• [Exercise requirements] Gather each line containing the string "binding" from these entries.

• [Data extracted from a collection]
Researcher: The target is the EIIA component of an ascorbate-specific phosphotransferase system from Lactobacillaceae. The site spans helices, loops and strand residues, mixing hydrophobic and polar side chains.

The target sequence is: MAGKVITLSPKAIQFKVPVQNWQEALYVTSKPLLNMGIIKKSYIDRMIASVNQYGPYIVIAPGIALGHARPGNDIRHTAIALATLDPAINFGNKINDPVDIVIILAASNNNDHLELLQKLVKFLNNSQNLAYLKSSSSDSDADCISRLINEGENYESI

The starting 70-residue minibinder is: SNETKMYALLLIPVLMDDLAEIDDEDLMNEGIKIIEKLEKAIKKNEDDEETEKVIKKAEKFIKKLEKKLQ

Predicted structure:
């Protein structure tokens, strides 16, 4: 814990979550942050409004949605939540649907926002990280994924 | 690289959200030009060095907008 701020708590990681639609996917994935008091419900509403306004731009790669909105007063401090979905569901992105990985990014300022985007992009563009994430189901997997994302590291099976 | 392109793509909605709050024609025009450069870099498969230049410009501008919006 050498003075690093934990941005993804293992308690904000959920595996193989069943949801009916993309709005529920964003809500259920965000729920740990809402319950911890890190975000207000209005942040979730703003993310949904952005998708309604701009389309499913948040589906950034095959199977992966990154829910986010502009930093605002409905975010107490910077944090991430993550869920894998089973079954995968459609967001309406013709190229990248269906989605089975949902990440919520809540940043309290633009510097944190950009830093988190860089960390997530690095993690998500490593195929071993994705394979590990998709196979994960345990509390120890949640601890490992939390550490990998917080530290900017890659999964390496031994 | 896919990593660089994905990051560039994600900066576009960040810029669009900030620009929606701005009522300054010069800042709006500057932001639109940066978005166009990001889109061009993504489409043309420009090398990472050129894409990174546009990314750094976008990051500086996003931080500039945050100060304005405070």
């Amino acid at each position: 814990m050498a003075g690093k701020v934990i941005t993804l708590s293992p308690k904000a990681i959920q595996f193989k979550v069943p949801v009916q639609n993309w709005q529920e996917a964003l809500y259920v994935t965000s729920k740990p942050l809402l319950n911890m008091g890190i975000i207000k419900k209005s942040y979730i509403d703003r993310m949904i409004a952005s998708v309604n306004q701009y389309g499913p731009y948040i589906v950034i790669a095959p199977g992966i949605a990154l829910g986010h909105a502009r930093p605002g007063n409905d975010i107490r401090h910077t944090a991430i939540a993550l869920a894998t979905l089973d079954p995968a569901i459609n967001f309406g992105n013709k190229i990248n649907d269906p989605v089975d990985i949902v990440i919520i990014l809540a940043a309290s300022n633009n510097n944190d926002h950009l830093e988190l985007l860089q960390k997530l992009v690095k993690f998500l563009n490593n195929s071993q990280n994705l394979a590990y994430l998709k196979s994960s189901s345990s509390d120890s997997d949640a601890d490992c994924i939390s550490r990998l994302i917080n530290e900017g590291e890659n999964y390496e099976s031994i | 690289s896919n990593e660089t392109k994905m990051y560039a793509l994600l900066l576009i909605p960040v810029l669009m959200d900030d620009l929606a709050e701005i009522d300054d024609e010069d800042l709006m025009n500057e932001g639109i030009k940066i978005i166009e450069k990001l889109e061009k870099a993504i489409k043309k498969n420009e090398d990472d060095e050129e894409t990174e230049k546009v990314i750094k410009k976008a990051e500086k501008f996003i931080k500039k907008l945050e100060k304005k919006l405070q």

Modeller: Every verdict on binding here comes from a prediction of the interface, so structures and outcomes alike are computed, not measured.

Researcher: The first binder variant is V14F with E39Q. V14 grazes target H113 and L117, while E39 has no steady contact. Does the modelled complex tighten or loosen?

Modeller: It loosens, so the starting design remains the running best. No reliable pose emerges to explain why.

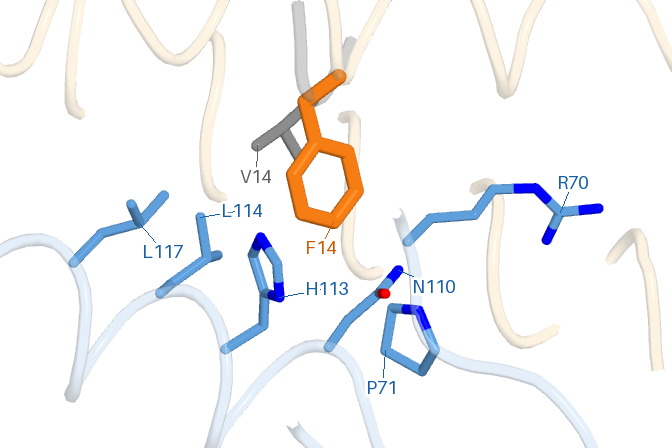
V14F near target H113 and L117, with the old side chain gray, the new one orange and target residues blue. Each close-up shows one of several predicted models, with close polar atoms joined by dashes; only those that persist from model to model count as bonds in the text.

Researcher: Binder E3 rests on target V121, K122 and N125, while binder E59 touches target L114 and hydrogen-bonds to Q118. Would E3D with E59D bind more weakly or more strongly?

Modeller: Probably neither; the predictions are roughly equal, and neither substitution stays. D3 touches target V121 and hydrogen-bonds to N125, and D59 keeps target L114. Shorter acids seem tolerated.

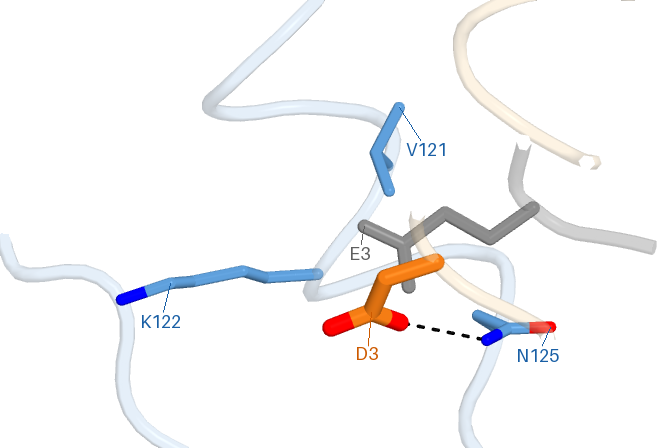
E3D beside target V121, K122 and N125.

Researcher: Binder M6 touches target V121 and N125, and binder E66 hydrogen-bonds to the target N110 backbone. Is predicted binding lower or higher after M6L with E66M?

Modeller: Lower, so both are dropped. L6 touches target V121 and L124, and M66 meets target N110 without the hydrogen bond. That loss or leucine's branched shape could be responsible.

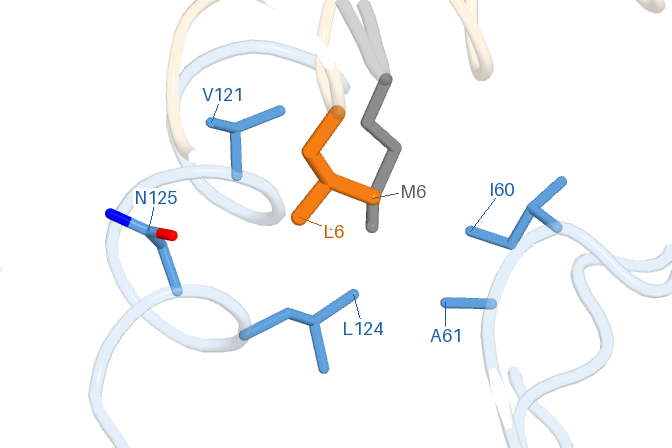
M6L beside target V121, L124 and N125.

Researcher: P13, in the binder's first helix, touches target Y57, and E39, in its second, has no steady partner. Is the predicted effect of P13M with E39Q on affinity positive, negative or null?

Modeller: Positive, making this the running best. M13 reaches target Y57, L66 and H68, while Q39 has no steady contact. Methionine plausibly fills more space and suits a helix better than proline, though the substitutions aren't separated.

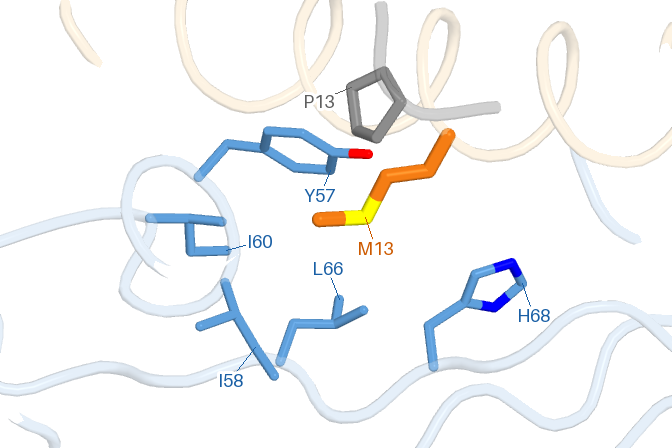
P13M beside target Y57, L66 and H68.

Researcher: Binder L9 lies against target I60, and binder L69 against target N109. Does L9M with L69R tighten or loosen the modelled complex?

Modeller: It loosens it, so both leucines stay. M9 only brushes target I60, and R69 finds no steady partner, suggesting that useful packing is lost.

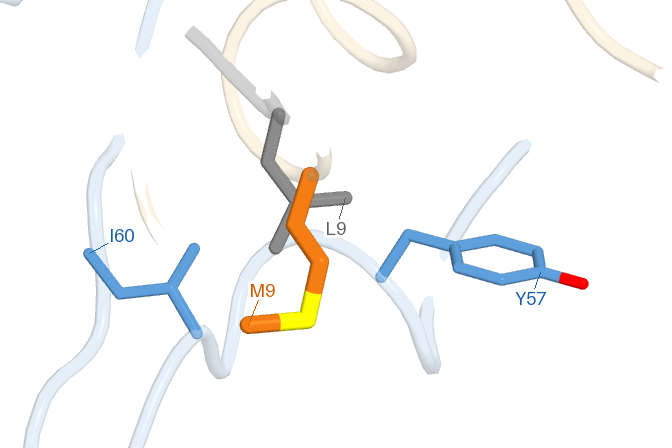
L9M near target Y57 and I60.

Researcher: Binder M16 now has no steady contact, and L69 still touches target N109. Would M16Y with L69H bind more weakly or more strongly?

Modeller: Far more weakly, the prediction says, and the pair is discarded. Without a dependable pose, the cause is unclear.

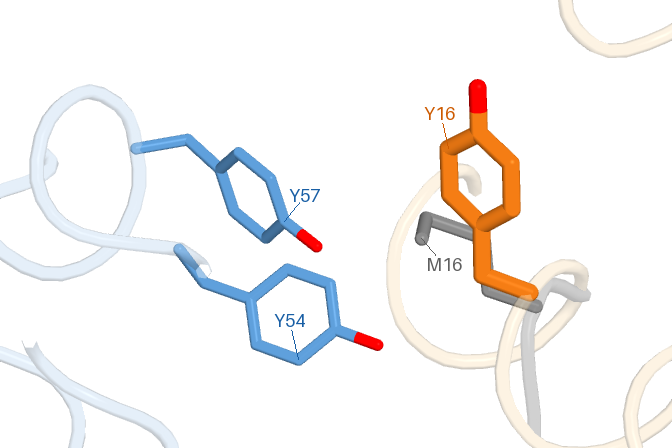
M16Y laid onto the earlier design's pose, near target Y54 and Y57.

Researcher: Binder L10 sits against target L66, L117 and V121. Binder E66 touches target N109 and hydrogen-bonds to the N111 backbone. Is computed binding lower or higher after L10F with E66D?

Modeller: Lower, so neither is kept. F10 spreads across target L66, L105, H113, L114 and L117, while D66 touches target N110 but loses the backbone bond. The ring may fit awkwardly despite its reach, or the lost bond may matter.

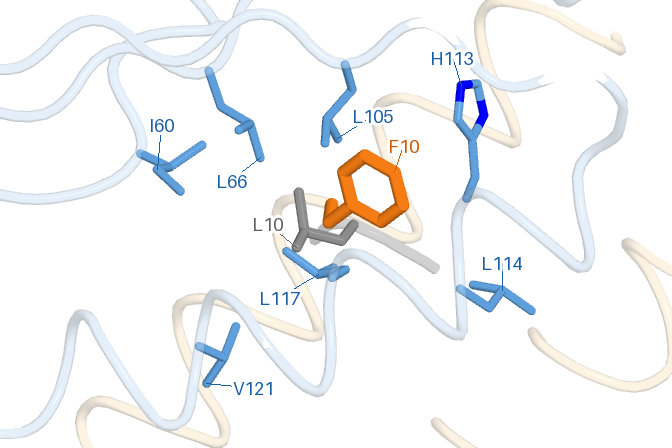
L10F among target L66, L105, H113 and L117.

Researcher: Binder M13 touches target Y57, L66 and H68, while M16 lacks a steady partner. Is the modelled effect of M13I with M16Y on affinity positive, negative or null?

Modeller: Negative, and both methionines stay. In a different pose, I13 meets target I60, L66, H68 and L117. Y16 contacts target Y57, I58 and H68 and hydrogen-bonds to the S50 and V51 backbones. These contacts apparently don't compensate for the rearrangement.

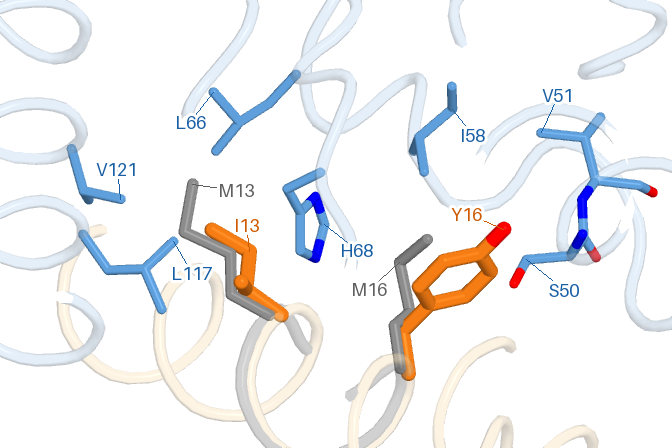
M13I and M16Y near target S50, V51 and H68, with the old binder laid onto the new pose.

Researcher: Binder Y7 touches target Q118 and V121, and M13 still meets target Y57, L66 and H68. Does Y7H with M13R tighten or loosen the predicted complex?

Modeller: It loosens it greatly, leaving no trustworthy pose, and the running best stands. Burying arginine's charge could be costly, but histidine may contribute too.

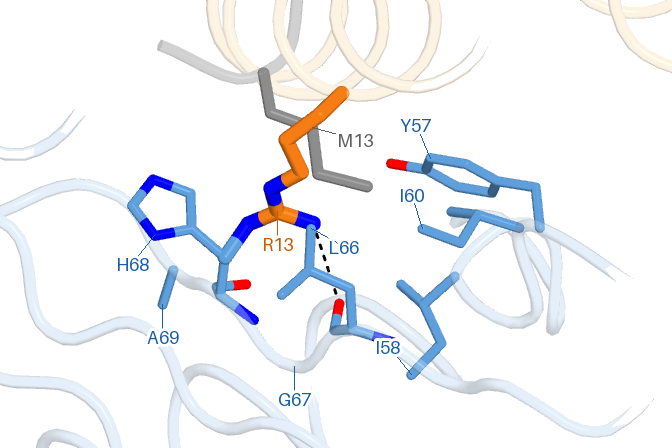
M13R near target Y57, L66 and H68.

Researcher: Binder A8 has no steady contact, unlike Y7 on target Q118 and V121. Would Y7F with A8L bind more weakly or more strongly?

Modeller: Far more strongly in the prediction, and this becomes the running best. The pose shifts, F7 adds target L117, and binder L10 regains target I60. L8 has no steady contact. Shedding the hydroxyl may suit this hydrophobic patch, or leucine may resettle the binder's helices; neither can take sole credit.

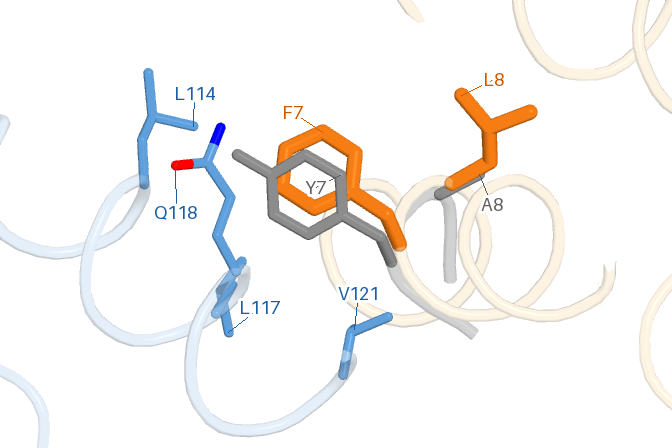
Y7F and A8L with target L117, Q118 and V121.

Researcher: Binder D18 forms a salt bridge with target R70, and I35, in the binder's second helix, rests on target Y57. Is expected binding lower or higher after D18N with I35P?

• [Result for this exercise]
Modeller: Every verdict on binding here comes from a prediction of the interface, so structures and outcomes alike are computed, not measured.
Researcher: Binder M6 touches target V121 and N125, and binder E66 hydrogen-bonds to the target N110 backbone. Is predicted binding lower or higher after M6L with E66M?
Researcher: Binder L10 sits against target L66, L117 and V121. Binder E66 touches target N109 and hydrogen-bonds to the N111 backbone. Is computed binding lower or higher after L10F with E66D?
Researcher: Binder D18 forms a salt bridge with target R70, and I35, in the binder's second helix, rests on target Y57. Is expected binding lower or higher after D18N with I35P?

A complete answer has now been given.